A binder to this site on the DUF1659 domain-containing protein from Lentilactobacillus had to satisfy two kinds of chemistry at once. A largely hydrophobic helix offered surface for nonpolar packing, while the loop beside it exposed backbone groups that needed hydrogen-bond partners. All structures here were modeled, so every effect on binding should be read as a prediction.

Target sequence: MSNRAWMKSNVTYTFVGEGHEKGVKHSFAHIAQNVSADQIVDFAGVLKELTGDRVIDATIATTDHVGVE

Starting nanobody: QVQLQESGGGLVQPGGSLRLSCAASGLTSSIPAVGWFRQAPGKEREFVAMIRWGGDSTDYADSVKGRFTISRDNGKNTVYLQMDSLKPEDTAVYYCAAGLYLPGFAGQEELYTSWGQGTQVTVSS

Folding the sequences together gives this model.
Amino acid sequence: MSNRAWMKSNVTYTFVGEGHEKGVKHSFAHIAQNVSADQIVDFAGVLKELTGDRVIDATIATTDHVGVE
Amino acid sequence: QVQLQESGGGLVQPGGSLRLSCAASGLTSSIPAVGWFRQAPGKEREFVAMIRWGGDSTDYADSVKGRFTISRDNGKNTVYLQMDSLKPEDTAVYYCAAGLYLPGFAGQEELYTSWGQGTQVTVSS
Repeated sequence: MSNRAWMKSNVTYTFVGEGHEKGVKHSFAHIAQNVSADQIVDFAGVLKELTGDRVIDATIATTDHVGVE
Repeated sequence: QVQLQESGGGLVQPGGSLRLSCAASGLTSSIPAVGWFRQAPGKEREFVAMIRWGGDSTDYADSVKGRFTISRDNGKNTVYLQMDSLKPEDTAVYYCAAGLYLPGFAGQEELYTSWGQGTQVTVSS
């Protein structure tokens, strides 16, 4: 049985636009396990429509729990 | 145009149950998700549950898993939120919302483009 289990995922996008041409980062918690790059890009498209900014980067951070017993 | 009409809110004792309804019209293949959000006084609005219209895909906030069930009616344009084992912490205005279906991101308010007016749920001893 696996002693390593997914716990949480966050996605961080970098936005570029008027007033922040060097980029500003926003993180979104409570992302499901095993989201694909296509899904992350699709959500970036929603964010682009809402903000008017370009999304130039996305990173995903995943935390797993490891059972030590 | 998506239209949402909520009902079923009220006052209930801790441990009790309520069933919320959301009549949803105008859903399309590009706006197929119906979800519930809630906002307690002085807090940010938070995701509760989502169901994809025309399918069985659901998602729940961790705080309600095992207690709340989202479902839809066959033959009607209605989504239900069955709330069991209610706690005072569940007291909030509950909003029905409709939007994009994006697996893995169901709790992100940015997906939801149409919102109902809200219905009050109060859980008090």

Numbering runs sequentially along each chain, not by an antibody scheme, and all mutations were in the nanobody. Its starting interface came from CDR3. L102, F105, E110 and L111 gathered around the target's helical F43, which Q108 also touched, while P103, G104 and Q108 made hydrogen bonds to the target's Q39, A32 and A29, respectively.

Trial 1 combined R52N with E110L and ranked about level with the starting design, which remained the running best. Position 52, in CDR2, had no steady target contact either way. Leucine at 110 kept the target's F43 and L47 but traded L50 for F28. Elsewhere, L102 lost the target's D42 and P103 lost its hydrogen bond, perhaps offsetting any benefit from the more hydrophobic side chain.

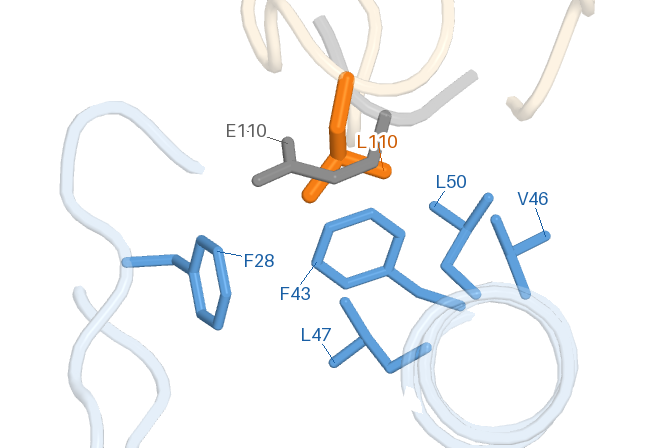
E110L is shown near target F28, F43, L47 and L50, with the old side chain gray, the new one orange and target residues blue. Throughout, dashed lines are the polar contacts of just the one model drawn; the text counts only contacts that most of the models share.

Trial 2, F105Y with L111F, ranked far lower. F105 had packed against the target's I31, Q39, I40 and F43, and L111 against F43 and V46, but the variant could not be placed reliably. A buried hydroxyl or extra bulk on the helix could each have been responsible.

_ _ _

### WHAT IS BEING ASKED
The whole listing, minus its images, should be repeated exactly.

### TASK OUTPUT
A binder to this site on the DUF1659 domain-containing protein from Lentilactobacillus had to satisfy two kinds of chemistry at once. A largely hydrophobic helix offered surface for nonpolar packing, while the loop beside it exposed backbone groups that needed hydrogen-bond partners. All structures here were modeled, so every effect on binding should be read as a prediction.

Target sequence: MSNRAWMKSNVTYTFVGEGHEKGVKHSFAHIAQNVSADQIVDFAGVLKELTGDRVIDATIATTDHVGVE

Starting nanobody: QVQLQESGGGLVQPGGSLRLSCAASGLTSSIPAVGWFRQAPGKEREFVAMIRWGGDSTDYADSVKGRFTISRDNGKNTVYLQMDSLKPEDTAVYYCAAGLYLPGFAGQEELYTSWGQGTQVTVSS

Folding the sequences together gives this model.
Amino acid sequence: MSNRAWMKSNVTYTFVGEGHEKGVKHSFAHIAQNVSADQIVDFAGVLKELTGDRVIDATIATTDHVGVE
Amino acid sequence: QVQLQESGGGLVQPGGSLRLSCAASGLTSSIPAVGWFRQAPGKEREFVAMIRWGGDSTDYADSVKGRFTISRDNGKNTVYLQMDSLKPEDTAVYYCAAGLYLPGFAGQEELYTSWGQGTQVTVSS
Repeated sequence: MSNRAWMKSNVTYTFVGEGHEKGVKHSFAHIAQNVSADQIVDFAGVLKELTGDRVIDATIATTDHVGVE
Repeated sequence: QVQLQESGGGLVQPGGSLRLSCAASGLTSSIPAVGWFRQAPGKEREFVAMIRWGGDSTDYADSVKGRFTISRDNGKNTVYLQMDSLKPEDTAVYYCAAGLYLPGFAGQEELYTSWGQGTQVTVSS
């Protein structure tokens, strides 16, 4: 049985636009396990429509729990 | 145009149950998700549950898993939120919302483009 289990995922996008041409980062918690790059890009498209900014980067951070017993 | 009409809110004792309804019209293949959000006084609005219209895909906030069930009616344009084992912490205005279906991101308010007016749920001893 696996002693390593997914716990949480966050996605961080970098936005570029008027007033922040060097980029500003926003993180979104409570992302499901095993989201694909296509899904992350699709959500970036929603964010682009809402903000008017370009999304130039996305990173995903995943935390797993490891059972030590 | 998506239209949402909520009902079923009220006052209930801790441990009790309520069933919320959301009549949803105008859903399309590009706006197929119906979800519930809630906002307690002085807090940010938070995701509760989502169901994809025309399918069985659901998602729940961790705080309600095992207690709340989202479902839809066959033959009607209605989504239900069955709330069991209610706690005072569940007291909030509950909003029905409709939007994009994006697996893995169901709790992100940015997906939801149409919102109902809200219905009050109060859980008090």

Numbering runs sequentially along each chain, not by an antibody scheme, and all mutations were in the nanobody. Its starting interface came from CDR3. L102, F105, E110 and L111 gathered around the target's helical F43, which Q108 also touched, while P103, G104 and Q108 made hydrogen bonds to the target's Q39, A32 and A29, respectively.

Trial 1 combined R52N with E110L and ranked about level with the starting design, which remained the running best. Position 52, in CDR2, had no steady target contact either way. Leucine at 110 kept the target's F43 and L47 but traded L50 for F28. Elsewhere, L102 lost the target's D42 and P103 lost its hydrogen bond, perhaps offsetting any benefit from the more hydrophobic side chain.

E110L is shown near target F28, F43, L47 and L50, with the old side chain gray, the new one orange and target residues blue. Throughout, dashed lines are the polar contacts of just the one model drawn; the text counts only contacts that most of the models share.

Trial 2, F105Y with L111F, ranked far lower. F105 had packed against the target's I31, Q39, I40 and F43, and L111 against F43 and V46, but the variant could not be placed reliably. A buried hydroxyl or extra bulk on the helix could each have been responsible.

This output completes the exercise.